Forex trading is a pretty popular activity these days. So popular that it has made the Forex market become the world’s largest market. In fact, 2021 data shows that there are about 13.9 million online traders. More precisely, this means that one in every 561 people is a Forex trader.
One reason why trading Forex has become so widespread is the fact that it is so much easier to join this market than it was decades ago. Today, all you need to start trading is a strong Internet connection, a computer, relevant software, and a broker’s account. Sounds easy, right?
Well, the truth is that, while it’s easier to join the market and trade than before, there are still many pitfalls that can make novices lose money. If you fear making mistakes that will cost you big in your trading journey, you’ve come to the right place!
Perceiving trading as a make-money-fast gig
It’s not your fault for this one, but you need to be aware that doing so it’s a huge mistake.
Perceiving trading Forex as a way to get rich overnight is a common mistake fueled by a lot of misleading marketing that promotes this type of investment. The truth is that this myth only makes traders have unrealistic expectations that can make them lose money.
Thinking that trading Forex is a way to make a lot of money fast can lead to poor trading decisions. You may enter riskier trades because you want to make a hit. Or, you may not stay committed and motivated to be consistent, which is really important in the Forex sphere.
So, how do you avoid that? Well, start by being aware that this perception is only a myth. Understand that it takes time and consistency to become a good trader and make a lot of money from Forex trading. Even if you do win a lot of money in your first days as a trader, which is actually pretty difficult for a beginner, don’t see this as the peak of your trading journey. Stay consistent and committed to becoming a better trader and winning even more money.
Choosing a random broker
One of the biggest mistakes you can make as a novice trader is choosing a random broker. The broker you choose to trade with can literally impact your trading experiences in a very good or very bad way.

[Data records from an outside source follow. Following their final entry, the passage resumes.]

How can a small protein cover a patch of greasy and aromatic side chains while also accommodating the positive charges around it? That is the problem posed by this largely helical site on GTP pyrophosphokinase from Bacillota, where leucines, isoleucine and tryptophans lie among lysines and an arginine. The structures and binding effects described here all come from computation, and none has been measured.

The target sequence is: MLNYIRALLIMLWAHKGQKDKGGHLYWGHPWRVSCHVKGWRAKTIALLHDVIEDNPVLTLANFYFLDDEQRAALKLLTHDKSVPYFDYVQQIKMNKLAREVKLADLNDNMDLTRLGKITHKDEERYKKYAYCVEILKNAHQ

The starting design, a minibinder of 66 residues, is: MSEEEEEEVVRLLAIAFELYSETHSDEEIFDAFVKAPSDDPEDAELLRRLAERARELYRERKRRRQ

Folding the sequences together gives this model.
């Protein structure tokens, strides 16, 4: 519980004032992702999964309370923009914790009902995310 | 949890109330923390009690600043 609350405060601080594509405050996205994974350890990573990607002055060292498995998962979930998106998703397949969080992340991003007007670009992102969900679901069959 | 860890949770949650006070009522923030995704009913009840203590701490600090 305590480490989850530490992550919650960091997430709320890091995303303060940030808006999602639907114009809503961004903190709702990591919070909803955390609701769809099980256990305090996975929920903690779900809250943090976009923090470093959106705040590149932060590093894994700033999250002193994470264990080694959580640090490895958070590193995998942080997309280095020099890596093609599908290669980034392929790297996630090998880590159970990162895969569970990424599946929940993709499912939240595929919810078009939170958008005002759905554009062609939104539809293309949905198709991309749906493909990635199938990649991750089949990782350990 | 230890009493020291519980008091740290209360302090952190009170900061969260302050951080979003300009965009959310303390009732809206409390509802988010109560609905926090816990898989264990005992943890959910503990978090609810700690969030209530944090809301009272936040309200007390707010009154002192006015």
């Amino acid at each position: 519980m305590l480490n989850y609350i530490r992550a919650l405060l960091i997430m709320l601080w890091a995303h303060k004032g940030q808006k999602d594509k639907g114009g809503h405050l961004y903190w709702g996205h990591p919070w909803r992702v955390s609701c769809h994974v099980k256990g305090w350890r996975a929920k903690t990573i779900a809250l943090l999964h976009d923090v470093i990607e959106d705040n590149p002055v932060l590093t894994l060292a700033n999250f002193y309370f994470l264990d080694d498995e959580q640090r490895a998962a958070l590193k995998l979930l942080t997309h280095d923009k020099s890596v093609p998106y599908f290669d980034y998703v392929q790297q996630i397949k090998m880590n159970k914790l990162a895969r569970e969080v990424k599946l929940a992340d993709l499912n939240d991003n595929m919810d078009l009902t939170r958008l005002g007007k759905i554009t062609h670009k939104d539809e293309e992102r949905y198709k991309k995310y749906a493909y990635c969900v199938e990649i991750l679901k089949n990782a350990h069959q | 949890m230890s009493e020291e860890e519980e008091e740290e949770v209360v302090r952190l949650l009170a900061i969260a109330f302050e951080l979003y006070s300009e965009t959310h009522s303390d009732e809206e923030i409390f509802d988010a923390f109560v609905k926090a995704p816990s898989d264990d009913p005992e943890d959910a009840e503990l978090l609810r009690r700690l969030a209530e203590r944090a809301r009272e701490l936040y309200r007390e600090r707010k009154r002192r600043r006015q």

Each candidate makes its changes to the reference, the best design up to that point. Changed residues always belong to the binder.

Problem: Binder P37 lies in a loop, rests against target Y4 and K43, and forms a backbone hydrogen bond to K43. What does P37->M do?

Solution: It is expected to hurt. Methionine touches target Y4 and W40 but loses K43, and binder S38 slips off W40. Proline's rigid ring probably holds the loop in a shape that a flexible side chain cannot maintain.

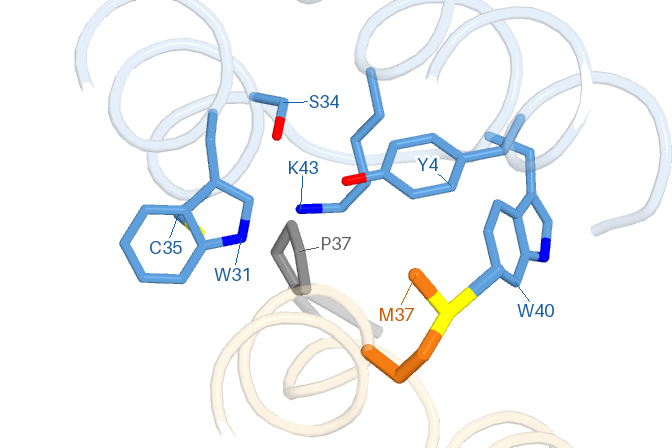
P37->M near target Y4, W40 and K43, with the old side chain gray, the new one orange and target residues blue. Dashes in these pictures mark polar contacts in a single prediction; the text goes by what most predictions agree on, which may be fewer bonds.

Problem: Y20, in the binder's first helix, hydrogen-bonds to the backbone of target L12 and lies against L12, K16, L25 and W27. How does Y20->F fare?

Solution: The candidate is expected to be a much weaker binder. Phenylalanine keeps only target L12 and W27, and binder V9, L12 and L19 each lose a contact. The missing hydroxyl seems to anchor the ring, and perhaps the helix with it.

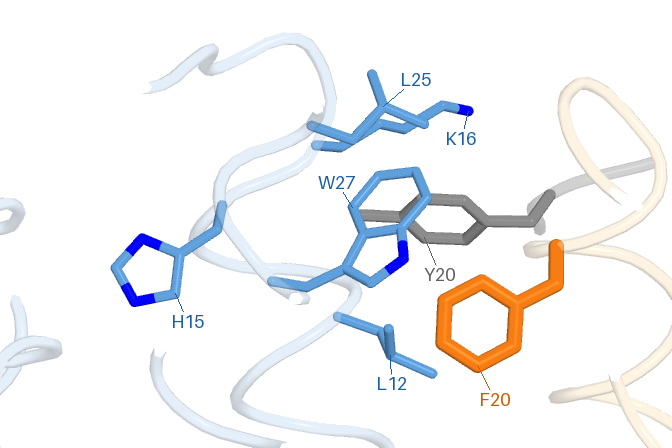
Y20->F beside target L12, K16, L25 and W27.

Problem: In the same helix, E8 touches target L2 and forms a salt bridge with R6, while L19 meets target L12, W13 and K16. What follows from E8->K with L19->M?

Know that there are many pitfalls related to choosing a broker, including the fact that the broker may not be legit, they might not offer you the right tools YOU need for YOUR trading style, or that the broker may not have a secure trading platform. All these aspects, and more, are essential to consider when choosing a broker. That is why it is not wise to choose the first Forex broker you see.
Instead, make sure that you understand your trading needs and do your research to choose the right broker. For example, if you want more affordable trades, meaning that you favor tighter spreads, you should look for a broker with tight FX spreads.
Another thing you should do is to check the trading platform before depositing big sums of money to trade with a broker. Start by creating a demo account or depositing a small amount of money and see if the trading platform performs well and matches your expectations and needs. Consider factors like customer support, security measures, how fast the platform works, and the tools offered. As a beginner, you should also look for a broker that provides learning materials to help you become a better trader.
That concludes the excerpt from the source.